I Don't Care About Dirty Clothes: In Defense of Letting My Daughter Play in the Mud in Her Easter Dress
Even princesses build sandcastles.
When I was 5, my dad and grandpa built my siblings and me a giant sandbox. My dad recalls that the dimensions were 12 feet by 10 feet, or maybe a little bigger. And it was deep. We could bury my brother in the sand without hitting the bottom. Our sandbox was the toast of the neighborhood kids.
One neighbor girl, Robin, came over to play almost every day after school. And before she entered the backyard, she would change into some of my clothes. Her mom didn’t want her getting messy. Poor, Robin. I don’t want to sound condescending, but we all felt bad for her. She wore great outfits—polka dot leggings, with coordinating applique flowers on the shirt and matching sock ruffles. Her Keds were never smudged. But that perfection came at a cost: fear.
Robin wasn’t the only kid we pitied. There was also a boy, I forget his name, who jumped into the sandbox and began playing, and when his mom saw him, she screamed that he was messing up his new shorts. He had to get out and watch us play from the picnic table. He couldn’t even roll around in the grass with us. We eventually went inside to play with him because he couldn’t do much without his mother yelling for him to protect his clothes.

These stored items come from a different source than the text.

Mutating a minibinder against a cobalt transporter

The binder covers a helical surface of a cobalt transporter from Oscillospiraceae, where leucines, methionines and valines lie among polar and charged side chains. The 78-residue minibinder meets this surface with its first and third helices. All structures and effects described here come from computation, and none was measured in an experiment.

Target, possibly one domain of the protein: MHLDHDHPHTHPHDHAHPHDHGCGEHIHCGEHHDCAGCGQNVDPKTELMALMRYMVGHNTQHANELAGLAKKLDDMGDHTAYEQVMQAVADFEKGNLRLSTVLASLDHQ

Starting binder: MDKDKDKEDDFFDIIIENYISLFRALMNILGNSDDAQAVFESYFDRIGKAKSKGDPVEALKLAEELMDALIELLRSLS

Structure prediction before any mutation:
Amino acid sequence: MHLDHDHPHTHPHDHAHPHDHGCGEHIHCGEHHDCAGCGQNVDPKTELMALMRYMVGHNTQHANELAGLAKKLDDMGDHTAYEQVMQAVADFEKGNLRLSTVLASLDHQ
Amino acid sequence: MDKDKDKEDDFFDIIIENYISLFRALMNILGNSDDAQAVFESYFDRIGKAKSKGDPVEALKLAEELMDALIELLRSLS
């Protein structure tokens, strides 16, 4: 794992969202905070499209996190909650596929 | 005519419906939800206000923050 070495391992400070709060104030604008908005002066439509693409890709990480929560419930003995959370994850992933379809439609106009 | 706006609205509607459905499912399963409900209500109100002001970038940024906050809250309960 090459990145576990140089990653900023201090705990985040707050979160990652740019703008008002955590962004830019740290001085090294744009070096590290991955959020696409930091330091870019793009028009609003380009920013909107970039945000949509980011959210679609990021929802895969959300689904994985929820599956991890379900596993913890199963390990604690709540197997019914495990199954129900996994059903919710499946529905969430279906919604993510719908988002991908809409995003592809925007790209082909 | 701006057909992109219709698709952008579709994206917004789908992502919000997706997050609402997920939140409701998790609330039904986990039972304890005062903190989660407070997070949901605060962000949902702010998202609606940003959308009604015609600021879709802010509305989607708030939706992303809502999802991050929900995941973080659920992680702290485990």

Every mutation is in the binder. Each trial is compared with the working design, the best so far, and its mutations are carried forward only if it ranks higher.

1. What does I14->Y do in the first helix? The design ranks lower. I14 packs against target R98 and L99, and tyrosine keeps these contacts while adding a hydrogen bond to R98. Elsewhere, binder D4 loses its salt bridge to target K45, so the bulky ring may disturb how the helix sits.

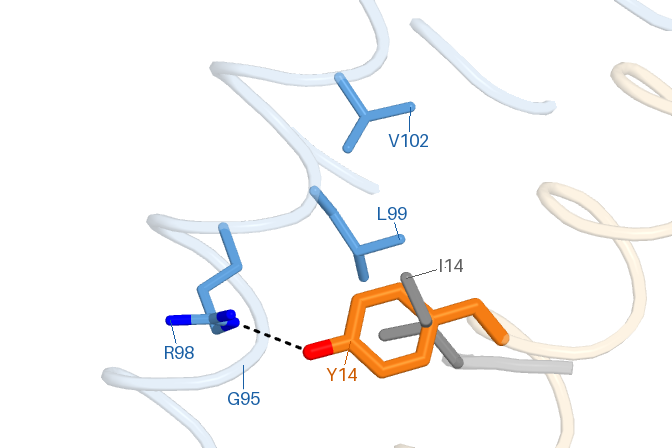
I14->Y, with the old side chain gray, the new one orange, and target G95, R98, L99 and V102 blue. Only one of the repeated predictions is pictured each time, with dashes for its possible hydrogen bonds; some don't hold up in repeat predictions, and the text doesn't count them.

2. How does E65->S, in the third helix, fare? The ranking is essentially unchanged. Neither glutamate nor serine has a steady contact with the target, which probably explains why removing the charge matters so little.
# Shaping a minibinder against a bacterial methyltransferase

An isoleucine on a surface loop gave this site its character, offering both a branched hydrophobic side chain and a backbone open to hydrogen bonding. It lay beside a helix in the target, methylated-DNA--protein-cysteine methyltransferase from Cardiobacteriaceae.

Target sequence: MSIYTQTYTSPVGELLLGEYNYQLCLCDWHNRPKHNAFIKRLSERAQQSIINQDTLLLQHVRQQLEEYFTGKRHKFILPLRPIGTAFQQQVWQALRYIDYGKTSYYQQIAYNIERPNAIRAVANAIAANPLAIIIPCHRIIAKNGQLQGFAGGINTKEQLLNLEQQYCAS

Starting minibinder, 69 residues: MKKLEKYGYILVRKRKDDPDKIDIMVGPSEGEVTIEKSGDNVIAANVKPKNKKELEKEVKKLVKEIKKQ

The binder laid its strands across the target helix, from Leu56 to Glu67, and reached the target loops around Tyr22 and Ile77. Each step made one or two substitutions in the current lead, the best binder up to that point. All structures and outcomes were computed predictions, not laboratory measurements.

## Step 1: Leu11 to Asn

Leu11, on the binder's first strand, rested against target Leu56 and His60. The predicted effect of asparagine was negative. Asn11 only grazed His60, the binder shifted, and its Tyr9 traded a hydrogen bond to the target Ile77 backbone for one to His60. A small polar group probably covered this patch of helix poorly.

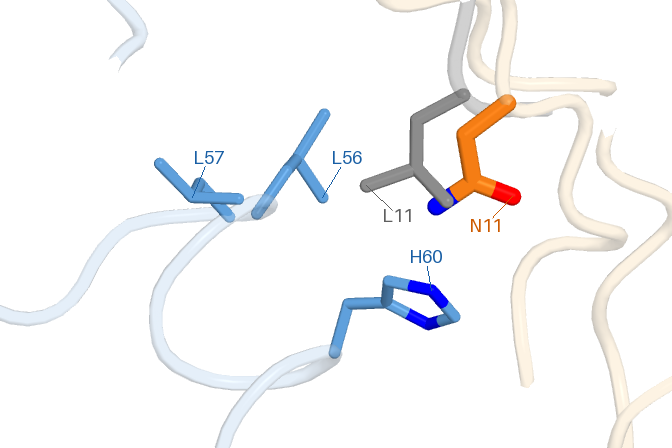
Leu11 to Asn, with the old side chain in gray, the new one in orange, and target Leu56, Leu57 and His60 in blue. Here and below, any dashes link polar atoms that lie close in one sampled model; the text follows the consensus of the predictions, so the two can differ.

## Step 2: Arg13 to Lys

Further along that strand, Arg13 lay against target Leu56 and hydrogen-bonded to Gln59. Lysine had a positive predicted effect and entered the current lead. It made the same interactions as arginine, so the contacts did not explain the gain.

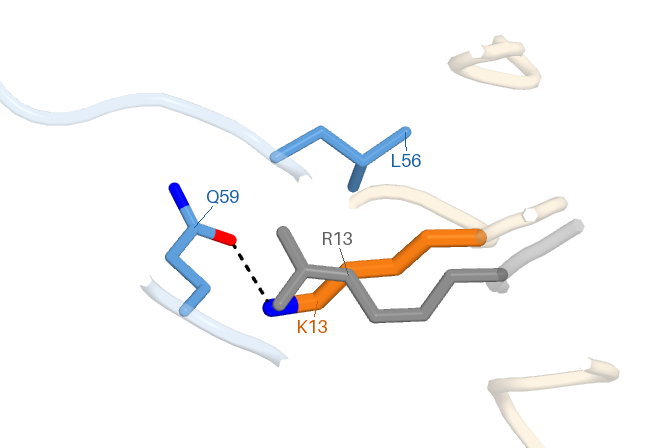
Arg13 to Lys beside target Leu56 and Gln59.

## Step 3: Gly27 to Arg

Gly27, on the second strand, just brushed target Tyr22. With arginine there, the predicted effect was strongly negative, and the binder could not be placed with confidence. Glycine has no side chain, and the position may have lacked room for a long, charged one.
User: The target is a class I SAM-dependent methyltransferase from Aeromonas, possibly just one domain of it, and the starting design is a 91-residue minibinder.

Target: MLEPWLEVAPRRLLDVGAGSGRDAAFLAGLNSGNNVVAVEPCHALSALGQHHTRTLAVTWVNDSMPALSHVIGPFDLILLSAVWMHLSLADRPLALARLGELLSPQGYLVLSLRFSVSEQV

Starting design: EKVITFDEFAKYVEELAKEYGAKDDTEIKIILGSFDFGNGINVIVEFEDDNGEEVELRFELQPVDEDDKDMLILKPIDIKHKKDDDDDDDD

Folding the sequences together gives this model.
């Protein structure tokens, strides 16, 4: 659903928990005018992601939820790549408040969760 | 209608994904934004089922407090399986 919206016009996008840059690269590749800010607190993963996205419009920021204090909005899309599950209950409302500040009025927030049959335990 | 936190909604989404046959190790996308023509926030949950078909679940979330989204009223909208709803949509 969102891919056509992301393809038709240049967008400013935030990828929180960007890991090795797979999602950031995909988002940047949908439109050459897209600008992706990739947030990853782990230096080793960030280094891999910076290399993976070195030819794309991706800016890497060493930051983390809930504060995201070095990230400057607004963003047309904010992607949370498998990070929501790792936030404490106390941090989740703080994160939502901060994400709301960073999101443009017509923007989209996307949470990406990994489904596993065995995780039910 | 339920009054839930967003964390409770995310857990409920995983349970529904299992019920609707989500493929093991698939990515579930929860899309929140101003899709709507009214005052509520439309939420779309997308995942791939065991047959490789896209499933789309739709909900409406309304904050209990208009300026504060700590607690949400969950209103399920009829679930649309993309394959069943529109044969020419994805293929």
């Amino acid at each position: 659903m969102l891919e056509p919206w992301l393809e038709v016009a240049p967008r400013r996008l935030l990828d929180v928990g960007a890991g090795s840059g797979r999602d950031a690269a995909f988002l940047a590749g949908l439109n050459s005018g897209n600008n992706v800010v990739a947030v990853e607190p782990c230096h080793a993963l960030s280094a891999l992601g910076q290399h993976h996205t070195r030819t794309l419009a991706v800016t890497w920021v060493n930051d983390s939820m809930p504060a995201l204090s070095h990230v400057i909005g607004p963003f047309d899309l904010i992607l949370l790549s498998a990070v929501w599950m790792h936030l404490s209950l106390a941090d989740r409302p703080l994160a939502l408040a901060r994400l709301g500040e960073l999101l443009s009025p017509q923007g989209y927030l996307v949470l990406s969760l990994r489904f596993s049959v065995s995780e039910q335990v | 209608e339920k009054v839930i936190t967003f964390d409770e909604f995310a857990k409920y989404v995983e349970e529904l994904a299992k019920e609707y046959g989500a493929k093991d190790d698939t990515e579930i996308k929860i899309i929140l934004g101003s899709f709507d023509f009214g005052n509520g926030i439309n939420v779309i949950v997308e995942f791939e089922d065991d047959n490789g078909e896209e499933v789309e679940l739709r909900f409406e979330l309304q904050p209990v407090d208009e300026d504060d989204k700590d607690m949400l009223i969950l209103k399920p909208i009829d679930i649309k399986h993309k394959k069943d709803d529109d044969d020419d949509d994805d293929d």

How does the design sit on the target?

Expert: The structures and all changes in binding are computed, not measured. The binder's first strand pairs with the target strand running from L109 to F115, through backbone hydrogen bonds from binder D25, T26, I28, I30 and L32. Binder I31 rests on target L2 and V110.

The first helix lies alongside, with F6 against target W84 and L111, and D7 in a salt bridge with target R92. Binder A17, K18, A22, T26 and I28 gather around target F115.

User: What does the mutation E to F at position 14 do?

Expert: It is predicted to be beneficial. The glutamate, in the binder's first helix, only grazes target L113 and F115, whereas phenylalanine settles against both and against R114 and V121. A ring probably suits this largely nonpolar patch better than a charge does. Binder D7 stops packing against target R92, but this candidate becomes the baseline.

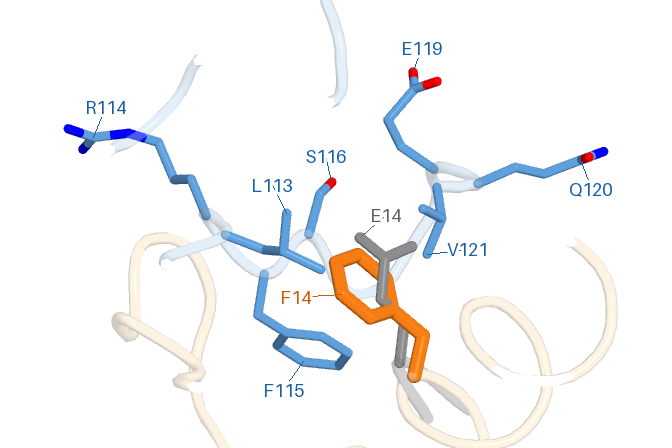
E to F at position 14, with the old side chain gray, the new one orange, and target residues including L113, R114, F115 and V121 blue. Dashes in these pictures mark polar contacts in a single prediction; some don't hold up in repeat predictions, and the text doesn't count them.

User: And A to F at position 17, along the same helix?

I’m sure some of those memories are made vivid by my enduring love of a good sandbox. Maybe little whats-his-name didn’t get screamed at, maybe his mom was just exasperated. But Robin did change, she was afraid of her mom’s wrath over her clothes.
I thought of Robin and Whats-his-name when I took my daughter to the park. We brought shovels and pails, ready for some early Spring digging. When she ventured out of the sandbox and into a mud puddle a nearby mother quickly got my attention, “Your daughter is getting her dress dirty.”
“Yes, thank you, it’s okay.” I said. “It’ll wash.”
I can understand the woman’s concern. The dress my daughter was wearing was a flouncy red dress that looked straight out of Gone with the Wind for toddlers. The black sash was caked with mud and so were the pink sparkle shoes she was wearing. My little Scarlet was one with the earth, her own little “Tara.”
My daughter wears Easter dresses, dress up clothes, satin Christmas dresses and flowing knit gowns that spin like you wouldn’t believe. Some are pink, some are white, some have golden tulle and a few are fancy brands. They are an assortment of hand-me downs, Goodwill finds or Target clearance. I buy them cheap and wash them well. They’ve been crusted in mud, paint, marker and Play-Doh. While my daughter looks precious, her clothes aren’t precious. They are just clothes. None of them cost so much that she can’t wade knee-deep in mud.
My patience has been tested. I once bought her a pretty skirt from a department store clearance rack and still spent a little more than usual. The first day she wore it, she walked through a pile of leaves and it got covered in pine needles and the inky stains of black walnuts. When I complained to my husband (probably sounding like Whats-his-name’s mom) my husband said, “Let that be a lesson: Kid’s get messy.”
So here we are, one month until school gets out for the summer and I’m sizing up her wardrobe, gowns, gowns, Easter dresses and gowns (and a few pairs of shorts for underneath). She will probably ruin them. She will probably destroy them. But at least they were worn, they were loved, they made one little girl happy, dirty and glorious.